ACTIVITY:
Please give back, word for word, only the lines starting at the one containing "Heavy Glu50 hydrogen-bonds" and ending at the one containing "Heavy Glu50 to Asp and Ser52" within the material below.

SUPPLIED RECORDS:
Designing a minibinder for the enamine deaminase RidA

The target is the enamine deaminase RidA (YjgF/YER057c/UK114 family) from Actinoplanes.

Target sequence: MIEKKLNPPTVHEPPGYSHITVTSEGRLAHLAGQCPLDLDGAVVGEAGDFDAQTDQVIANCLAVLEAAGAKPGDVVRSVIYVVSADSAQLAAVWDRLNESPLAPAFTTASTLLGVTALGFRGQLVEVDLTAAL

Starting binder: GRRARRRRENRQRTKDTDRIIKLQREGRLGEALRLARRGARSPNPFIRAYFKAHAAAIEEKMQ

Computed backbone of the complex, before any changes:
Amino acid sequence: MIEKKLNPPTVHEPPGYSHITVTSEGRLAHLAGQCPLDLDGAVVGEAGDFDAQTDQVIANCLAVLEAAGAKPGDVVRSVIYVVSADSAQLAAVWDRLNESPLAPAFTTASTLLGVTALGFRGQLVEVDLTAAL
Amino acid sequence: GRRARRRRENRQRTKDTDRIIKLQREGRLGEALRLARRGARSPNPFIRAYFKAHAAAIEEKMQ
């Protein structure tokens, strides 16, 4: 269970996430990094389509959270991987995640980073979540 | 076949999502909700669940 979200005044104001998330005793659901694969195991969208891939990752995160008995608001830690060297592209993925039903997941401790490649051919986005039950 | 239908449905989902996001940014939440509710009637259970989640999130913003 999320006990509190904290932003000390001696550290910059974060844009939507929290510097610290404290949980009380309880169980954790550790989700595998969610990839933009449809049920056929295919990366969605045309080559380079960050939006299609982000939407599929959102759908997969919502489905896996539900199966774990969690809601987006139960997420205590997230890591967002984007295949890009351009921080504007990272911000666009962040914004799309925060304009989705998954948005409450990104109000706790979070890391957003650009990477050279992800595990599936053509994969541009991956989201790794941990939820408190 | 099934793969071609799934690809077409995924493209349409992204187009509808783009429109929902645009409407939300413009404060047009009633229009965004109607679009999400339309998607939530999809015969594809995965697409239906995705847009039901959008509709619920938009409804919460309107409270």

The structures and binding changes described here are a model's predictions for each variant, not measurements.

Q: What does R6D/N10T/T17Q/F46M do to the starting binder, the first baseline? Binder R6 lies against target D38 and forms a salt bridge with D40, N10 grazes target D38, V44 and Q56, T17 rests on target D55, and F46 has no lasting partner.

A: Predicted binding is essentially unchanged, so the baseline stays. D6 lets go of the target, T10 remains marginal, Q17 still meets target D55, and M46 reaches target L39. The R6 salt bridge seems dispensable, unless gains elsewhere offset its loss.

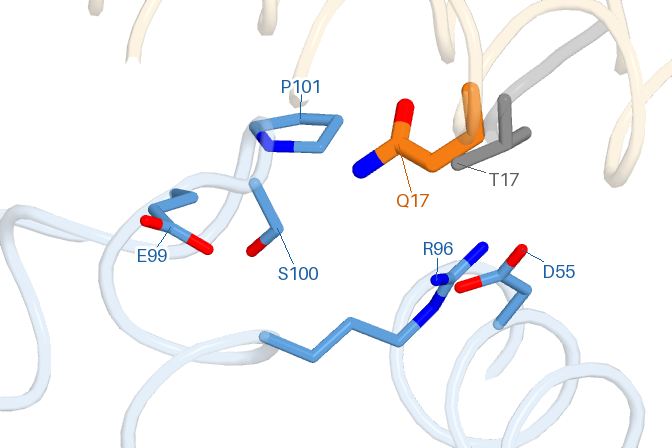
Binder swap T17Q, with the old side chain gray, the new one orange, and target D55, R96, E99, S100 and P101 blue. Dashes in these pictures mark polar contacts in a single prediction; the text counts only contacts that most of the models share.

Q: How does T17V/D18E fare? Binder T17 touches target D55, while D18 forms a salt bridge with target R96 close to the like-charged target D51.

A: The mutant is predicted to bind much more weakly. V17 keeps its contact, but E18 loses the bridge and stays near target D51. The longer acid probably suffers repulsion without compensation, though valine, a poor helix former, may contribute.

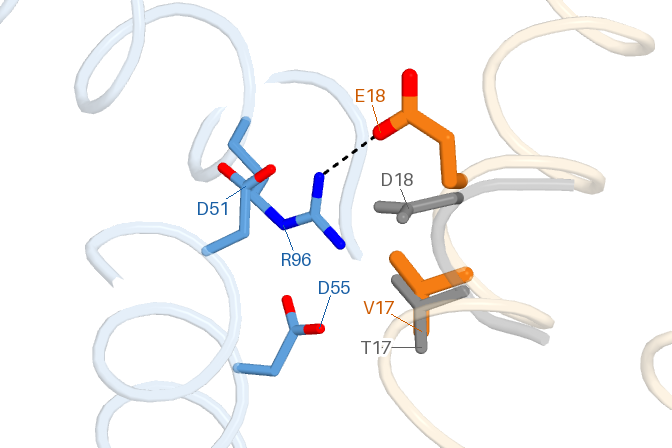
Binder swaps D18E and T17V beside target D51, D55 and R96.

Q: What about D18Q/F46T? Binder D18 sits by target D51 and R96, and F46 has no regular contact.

* * *

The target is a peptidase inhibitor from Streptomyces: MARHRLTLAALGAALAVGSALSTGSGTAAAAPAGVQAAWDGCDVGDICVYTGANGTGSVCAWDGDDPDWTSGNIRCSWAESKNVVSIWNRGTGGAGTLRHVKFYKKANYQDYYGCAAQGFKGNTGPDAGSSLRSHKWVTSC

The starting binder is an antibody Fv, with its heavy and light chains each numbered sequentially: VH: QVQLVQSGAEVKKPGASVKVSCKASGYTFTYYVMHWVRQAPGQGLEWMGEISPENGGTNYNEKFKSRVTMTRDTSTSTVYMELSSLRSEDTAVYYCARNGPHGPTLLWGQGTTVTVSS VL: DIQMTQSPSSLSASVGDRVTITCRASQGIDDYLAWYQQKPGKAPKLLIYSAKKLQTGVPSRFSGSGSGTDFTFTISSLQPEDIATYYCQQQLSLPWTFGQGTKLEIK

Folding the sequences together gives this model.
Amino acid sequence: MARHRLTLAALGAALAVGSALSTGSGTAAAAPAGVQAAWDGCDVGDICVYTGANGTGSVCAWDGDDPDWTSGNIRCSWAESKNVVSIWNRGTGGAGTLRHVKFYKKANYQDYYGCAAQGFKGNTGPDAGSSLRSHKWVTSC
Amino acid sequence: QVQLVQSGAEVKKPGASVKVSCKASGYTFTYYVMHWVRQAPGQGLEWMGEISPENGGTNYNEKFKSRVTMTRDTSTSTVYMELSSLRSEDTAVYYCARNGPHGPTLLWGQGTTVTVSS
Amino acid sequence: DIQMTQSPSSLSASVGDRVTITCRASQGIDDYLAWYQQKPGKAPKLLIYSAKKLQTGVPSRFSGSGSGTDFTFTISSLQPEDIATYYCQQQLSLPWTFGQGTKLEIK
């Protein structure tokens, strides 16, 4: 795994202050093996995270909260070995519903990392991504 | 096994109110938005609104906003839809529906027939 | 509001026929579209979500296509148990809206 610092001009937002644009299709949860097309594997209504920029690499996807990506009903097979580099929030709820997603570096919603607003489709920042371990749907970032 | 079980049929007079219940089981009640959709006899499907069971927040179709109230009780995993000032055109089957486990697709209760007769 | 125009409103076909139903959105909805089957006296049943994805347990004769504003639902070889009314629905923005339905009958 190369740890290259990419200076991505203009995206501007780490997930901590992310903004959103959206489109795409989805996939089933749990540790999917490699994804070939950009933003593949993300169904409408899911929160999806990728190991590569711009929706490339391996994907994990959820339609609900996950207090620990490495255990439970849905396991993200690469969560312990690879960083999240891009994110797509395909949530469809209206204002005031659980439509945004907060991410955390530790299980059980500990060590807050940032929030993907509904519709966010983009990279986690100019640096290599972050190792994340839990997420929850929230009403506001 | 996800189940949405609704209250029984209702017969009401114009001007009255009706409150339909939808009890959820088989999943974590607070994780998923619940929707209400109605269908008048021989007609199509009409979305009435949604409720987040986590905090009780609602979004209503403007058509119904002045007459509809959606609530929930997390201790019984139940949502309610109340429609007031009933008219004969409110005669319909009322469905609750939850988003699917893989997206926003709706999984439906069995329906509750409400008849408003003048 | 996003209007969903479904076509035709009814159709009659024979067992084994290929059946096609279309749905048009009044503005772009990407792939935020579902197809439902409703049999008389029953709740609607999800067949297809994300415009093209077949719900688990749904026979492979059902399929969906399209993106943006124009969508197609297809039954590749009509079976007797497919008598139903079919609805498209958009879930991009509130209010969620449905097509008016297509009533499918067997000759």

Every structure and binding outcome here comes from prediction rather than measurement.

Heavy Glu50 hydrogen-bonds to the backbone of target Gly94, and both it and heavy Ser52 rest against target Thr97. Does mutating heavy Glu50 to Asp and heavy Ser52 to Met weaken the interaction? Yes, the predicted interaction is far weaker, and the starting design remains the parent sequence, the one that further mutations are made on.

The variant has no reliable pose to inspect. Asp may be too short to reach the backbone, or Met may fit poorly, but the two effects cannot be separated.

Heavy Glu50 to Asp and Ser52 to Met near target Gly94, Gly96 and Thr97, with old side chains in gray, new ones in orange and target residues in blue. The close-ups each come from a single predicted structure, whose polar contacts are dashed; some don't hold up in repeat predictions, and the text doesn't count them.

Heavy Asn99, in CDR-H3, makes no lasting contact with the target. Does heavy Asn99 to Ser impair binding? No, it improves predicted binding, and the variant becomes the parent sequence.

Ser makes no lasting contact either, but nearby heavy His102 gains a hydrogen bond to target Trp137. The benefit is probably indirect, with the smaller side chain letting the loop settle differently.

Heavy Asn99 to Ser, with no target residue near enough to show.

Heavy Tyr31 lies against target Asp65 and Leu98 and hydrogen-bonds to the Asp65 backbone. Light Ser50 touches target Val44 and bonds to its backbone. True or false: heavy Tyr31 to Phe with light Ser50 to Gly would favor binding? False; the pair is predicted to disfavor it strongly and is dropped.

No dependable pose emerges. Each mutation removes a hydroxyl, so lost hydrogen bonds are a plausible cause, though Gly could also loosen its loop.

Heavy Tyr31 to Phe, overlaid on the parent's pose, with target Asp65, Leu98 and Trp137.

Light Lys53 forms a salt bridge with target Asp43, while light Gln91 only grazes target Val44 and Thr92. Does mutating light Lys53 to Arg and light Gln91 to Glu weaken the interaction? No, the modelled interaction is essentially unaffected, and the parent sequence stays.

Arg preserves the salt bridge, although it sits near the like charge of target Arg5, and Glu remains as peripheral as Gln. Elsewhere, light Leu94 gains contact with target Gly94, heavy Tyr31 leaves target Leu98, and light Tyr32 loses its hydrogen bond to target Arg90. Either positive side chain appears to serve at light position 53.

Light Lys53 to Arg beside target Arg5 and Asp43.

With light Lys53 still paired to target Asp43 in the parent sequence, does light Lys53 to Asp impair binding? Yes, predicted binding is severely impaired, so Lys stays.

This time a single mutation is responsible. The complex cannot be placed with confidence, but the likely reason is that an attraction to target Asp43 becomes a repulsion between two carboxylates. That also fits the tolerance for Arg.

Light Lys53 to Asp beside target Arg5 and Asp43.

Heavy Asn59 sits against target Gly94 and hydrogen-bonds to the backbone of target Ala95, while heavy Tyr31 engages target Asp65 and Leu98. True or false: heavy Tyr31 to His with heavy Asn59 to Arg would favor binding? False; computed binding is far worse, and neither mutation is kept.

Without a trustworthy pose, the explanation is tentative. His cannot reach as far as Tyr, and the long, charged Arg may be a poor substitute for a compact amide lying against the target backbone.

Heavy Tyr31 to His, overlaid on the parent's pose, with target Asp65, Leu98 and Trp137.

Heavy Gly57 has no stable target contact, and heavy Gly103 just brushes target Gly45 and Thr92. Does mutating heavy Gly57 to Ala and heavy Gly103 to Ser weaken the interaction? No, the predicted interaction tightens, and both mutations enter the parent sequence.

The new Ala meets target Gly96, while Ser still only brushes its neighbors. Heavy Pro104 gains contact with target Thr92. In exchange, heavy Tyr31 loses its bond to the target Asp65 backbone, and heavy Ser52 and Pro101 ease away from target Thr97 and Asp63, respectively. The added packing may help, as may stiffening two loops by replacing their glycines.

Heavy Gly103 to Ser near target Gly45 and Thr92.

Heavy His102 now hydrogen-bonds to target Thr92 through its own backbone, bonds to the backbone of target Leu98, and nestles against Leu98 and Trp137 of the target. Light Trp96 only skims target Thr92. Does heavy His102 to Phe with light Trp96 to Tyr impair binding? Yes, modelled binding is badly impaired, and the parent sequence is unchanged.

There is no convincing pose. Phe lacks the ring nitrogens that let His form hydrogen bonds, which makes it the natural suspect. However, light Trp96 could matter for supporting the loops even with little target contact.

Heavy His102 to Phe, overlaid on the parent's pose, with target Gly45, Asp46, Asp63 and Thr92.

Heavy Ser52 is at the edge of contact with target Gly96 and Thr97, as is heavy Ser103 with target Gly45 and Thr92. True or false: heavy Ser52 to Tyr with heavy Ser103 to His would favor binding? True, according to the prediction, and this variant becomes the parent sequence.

ANSWER SPACE:
Heavy Glu50 hydrogen-bonds to the backbone of target Gly94, and both it and heavy Ser52 rest against target Thr97. Does mutating heavy Glu50 to Asp and heavy Ser52 to Met weaken the interaction? Yes, the predicted interaction is far weaker, and the starting design remains the parent sequence, the one that further mutations are made on.

The variant has no reliable pose to inspect. Asp may be too short to reach the backbone, or Met may fit poorly, but the two effects cannot be separated.

Heavy Glu50 to Asp and Ser52 to Met near target Gly94, Gly96 and Thr97, with old side chains in gray, new ones in orange and target residues in blue. The close-ups each come from a single predicted structure, whose polar contacts are dashed; some don't hold up in repeat predictions, and the text doesn't count them.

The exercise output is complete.